Dieses Bekenntnis wünsche ich Dir heute und konkret in den kommenden Tagen unseres Monats Mai als (D)eine Erfahrung! Hiob wusste trotz seiner ungelösten Fragen und Sorgen, dass “ein Jemand” lebte und fest an seiner Seite stand, auch wenn es nicht immer danach aussah. Er wusste, dass “dieser Jemand” nicht irgendwer, sondern “Einer” war, der alles überragte.

“Doch ich weiß, dass mein Erlöser lebt …”

Er sprach über den Erlöser, den Herrn, Gott und Vater im Himmel. In Jesus Christus dürfen wir ihn heute “Abba - Papa” nennen. Jesus ist wirklich unser Erlöser für alle unsere Schuld, Sünde, Verzweiflung und Dunkelheit geworden. Hiob wusste, dass “sein” Erlöser lebte. Weißt Du es auch, dass “Dein” Erlöser lebt? Wenn das stimmt, dass er heute und morgen und “alle Tage” lebt, dann dürfen wir seine Hilfe erbitten und konkret für unsere Situationen erwarten. Sei dabei mutig!

“Doch ich weiß, dass mein Erlöser lebt – als der Letzte wird er über dem Staub stehen.”

Dieses “doch” oder “aber” ist so wertvoll und stark für unsere Zeit und alle Deine Fragen oder unmöglichen Herausforderungen, heute. Es ist ein Wunder, dass Hiob dieses “doch/ aber ich weiß” so mutig aussprach, denn in den Kapiteln vorher werden alle möglichen “Hiobsbotschaften” beschrieben; manche würde sie vielleicht Schicksalsschläge nennen. Doch Hiob gab nicht auf, weil er den Erlöser kannte und sein Eingreifen erwartete. 
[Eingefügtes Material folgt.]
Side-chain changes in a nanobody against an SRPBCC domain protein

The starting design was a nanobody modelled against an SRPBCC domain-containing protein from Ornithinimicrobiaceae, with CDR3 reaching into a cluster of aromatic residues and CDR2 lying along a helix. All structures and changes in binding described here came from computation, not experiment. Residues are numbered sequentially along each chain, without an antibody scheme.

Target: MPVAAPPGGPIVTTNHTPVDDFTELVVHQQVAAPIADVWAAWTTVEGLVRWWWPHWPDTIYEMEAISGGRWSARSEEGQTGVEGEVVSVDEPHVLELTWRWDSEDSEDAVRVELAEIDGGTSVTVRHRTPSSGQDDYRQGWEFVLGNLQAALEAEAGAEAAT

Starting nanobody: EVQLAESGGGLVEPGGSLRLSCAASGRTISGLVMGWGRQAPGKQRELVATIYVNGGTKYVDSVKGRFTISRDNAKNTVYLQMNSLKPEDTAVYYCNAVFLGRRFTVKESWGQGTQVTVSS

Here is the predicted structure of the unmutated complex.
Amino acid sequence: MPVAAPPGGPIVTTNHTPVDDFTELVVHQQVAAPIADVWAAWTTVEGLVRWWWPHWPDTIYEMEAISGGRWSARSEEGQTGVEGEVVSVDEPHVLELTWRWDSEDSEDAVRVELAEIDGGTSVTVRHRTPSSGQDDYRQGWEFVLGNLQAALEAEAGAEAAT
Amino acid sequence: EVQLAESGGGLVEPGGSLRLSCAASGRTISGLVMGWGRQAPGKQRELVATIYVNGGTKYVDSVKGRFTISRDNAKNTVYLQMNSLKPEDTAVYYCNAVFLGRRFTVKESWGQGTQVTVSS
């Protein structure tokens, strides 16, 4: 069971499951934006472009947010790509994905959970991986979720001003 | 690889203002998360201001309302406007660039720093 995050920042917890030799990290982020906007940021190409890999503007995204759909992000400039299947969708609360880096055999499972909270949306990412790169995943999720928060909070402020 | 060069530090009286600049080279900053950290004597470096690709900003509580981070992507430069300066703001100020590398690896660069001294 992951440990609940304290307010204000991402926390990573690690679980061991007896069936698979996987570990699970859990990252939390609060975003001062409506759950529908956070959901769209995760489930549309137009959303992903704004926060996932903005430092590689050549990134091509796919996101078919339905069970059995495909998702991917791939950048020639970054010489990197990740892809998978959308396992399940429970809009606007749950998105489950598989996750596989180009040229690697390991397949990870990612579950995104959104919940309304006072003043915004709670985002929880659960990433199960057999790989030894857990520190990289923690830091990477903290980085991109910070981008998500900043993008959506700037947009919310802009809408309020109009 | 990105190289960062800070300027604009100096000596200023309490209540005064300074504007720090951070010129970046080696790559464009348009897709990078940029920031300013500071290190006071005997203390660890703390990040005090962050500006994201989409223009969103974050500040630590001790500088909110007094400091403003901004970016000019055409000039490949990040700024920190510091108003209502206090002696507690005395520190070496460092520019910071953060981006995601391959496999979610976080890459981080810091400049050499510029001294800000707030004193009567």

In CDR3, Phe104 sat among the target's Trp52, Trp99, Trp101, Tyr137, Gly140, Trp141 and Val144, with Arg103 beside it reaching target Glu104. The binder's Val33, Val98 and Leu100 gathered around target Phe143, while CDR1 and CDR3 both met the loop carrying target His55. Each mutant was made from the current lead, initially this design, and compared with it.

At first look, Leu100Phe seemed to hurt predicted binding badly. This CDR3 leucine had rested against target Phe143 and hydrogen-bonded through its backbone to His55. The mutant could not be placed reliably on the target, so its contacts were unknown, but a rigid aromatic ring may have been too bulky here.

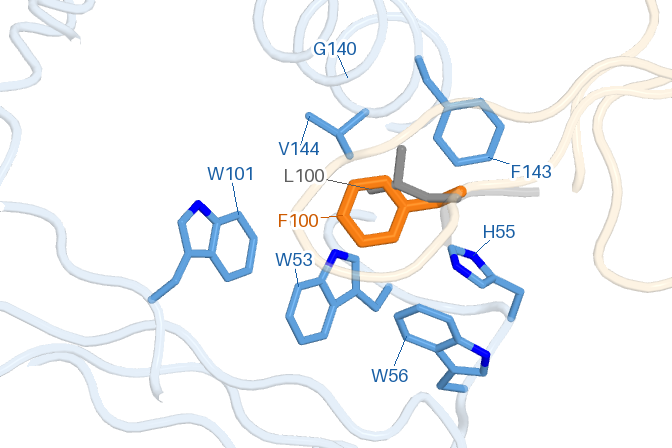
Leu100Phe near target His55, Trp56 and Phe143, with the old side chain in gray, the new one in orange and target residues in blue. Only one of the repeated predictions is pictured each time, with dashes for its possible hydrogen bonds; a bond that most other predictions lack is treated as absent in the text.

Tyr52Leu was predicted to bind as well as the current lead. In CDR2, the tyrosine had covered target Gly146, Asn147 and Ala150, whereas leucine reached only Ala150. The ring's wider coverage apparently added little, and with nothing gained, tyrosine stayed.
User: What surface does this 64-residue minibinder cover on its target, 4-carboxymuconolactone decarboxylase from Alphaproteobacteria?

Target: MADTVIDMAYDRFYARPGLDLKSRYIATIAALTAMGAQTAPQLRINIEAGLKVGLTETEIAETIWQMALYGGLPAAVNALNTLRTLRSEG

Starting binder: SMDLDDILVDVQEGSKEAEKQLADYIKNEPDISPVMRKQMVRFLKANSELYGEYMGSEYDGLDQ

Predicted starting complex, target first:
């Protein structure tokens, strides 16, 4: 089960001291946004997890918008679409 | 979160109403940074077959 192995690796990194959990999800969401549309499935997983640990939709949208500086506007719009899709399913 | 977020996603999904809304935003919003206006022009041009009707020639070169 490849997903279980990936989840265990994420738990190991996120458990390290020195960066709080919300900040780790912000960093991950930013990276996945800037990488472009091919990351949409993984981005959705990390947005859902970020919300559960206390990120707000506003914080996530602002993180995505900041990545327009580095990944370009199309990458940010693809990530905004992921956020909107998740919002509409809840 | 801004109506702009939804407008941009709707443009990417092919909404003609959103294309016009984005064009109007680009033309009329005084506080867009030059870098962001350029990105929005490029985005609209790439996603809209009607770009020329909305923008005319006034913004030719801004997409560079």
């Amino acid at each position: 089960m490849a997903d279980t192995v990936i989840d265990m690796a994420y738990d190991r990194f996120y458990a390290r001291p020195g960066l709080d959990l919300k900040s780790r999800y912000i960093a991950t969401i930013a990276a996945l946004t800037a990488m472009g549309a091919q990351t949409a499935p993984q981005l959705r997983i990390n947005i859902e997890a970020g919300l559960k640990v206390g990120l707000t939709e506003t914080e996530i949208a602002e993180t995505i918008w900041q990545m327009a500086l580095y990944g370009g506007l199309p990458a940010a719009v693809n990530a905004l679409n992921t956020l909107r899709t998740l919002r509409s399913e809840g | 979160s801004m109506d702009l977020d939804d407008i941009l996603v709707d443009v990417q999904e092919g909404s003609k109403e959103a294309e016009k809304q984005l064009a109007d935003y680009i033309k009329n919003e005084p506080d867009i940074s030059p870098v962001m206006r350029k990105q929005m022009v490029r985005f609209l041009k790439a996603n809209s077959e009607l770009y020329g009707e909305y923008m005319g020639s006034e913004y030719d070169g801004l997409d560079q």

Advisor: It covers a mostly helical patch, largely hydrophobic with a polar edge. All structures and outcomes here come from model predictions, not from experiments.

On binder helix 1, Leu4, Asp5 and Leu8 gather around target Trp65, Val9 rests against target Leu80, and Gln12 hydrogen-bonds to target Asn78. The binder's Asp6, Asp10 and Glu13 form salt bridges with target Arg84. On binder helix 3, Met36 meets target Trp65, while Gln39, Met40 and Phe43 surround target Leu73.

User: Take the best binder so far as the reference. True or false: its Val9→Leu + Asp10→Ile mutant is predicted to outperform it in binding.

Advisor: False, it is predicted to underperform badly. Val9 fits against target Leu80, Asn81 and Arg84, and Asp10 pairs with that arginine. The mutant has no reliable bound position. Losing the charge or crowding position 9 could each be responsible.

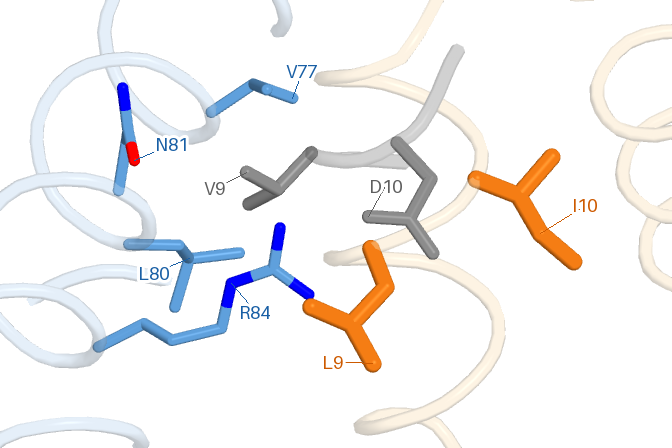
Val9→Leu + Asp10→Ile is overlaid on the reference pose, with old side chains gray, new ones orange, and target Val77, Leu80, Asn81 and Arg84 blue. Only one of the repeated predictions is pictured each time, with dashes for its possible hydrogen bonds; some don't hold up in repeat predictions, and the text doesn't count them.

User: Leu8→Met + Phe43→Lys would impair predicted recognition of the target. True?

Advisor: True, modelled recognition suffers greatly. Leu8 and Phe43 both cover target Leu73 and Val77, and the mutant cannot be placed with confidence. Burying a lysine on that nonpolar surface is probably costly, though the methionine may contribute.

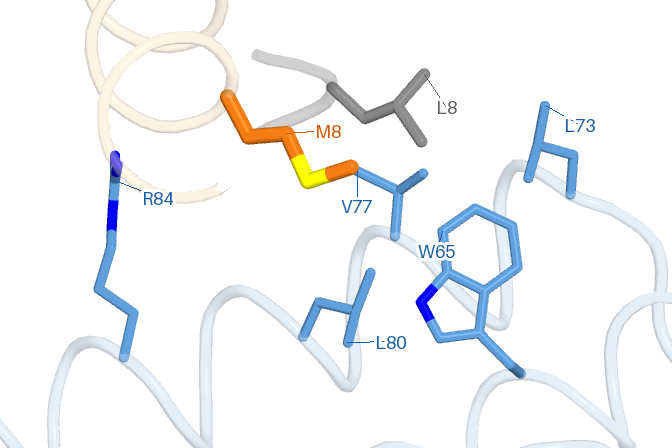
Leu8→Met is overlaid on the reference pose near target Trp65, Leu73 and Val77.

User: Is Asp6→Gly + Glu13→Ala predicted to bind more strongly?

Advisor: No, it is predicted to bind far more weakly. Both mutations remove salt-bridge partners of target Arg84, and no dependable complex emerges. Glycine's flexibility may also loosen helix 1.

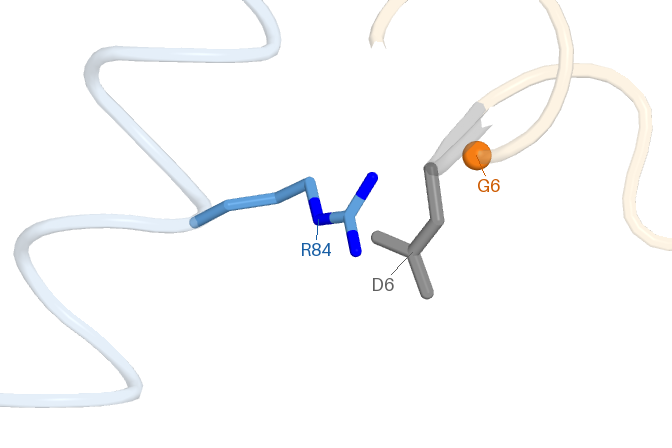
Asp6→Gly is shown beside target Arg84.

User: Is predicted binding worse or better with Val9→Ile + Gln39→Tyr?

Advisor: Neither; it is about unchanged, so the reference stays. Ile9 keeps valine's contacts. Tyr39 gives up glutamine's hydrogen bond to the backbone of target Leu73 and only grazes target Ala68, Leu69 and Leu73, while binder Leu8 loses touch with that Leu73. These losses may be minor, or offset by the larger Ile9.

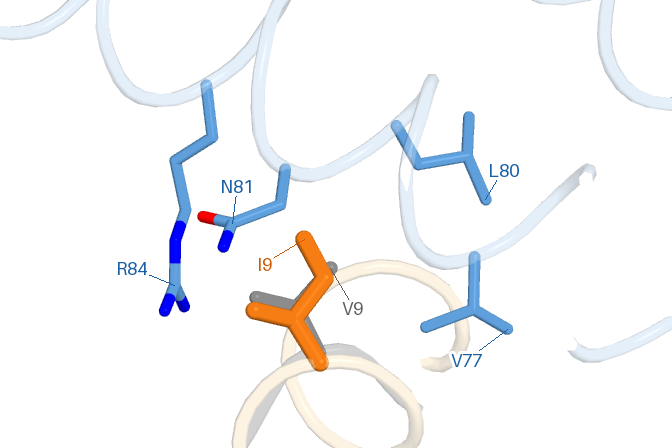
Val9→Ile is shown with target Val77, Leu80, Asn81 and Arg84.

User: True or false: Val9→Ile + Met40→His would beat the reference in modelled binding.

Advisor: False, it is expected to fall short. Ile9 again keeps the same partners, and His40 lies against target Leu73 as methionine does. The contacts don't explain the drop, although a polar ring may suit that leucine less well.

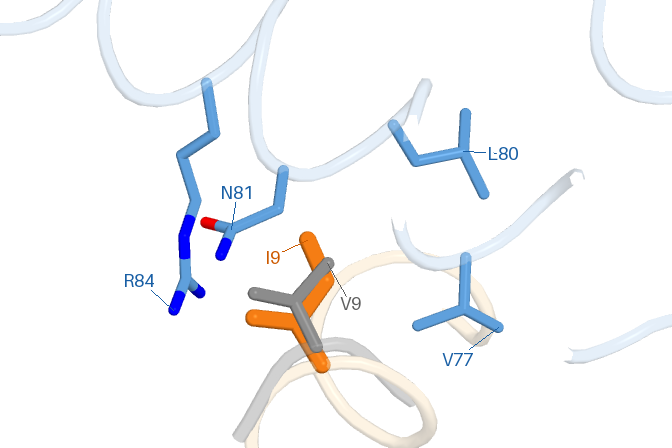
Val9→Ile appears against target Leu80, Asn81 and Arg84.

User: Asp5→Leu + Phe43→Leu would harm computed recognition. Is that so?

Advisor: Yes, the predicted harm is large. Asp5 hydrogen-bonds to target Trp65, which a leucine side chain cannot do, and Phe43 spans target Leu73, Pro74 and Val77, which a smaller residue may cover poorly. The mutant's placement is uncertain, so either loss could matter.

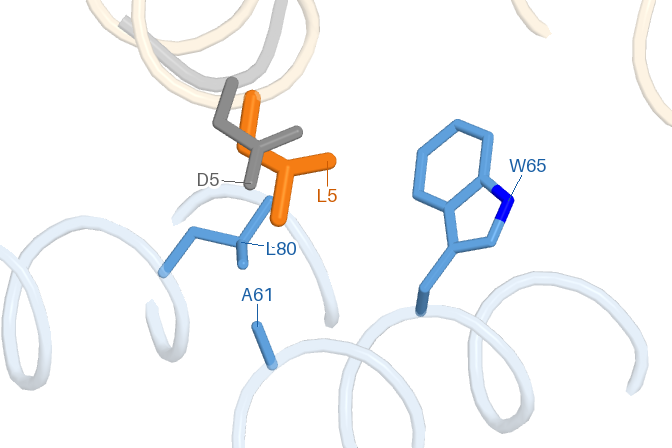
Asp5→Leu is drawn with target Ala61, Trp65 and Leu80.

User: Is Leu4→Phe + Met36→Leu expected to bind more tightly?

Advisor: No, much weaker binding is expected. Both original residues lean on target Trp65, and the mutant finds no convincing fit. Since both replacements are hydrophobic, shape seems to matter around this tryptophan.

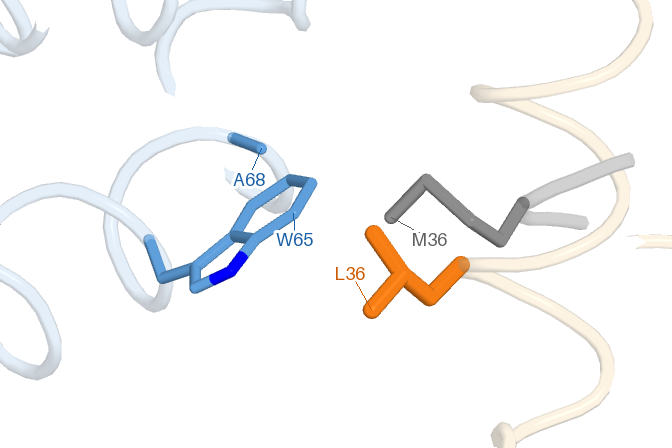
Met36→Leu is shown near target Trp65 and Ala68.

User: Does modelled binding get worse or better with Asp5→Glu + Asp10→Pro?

Noch einmal möchte ich Dich diesbezüglich fragen, erwartest Du es auch oder hast Du aufgegeben und resigniert? Ich wünsche Dir neue Hoffnung und neue Kraft, um wieder oder um neu in dieses Bekenntnis des Hiob einzustimmen, das eine entscheidende Wahrheit feststellt:

“Doch ich weiß, dass mein Erlöser lebt – als der Letzte wird er über dem Staub stehen.”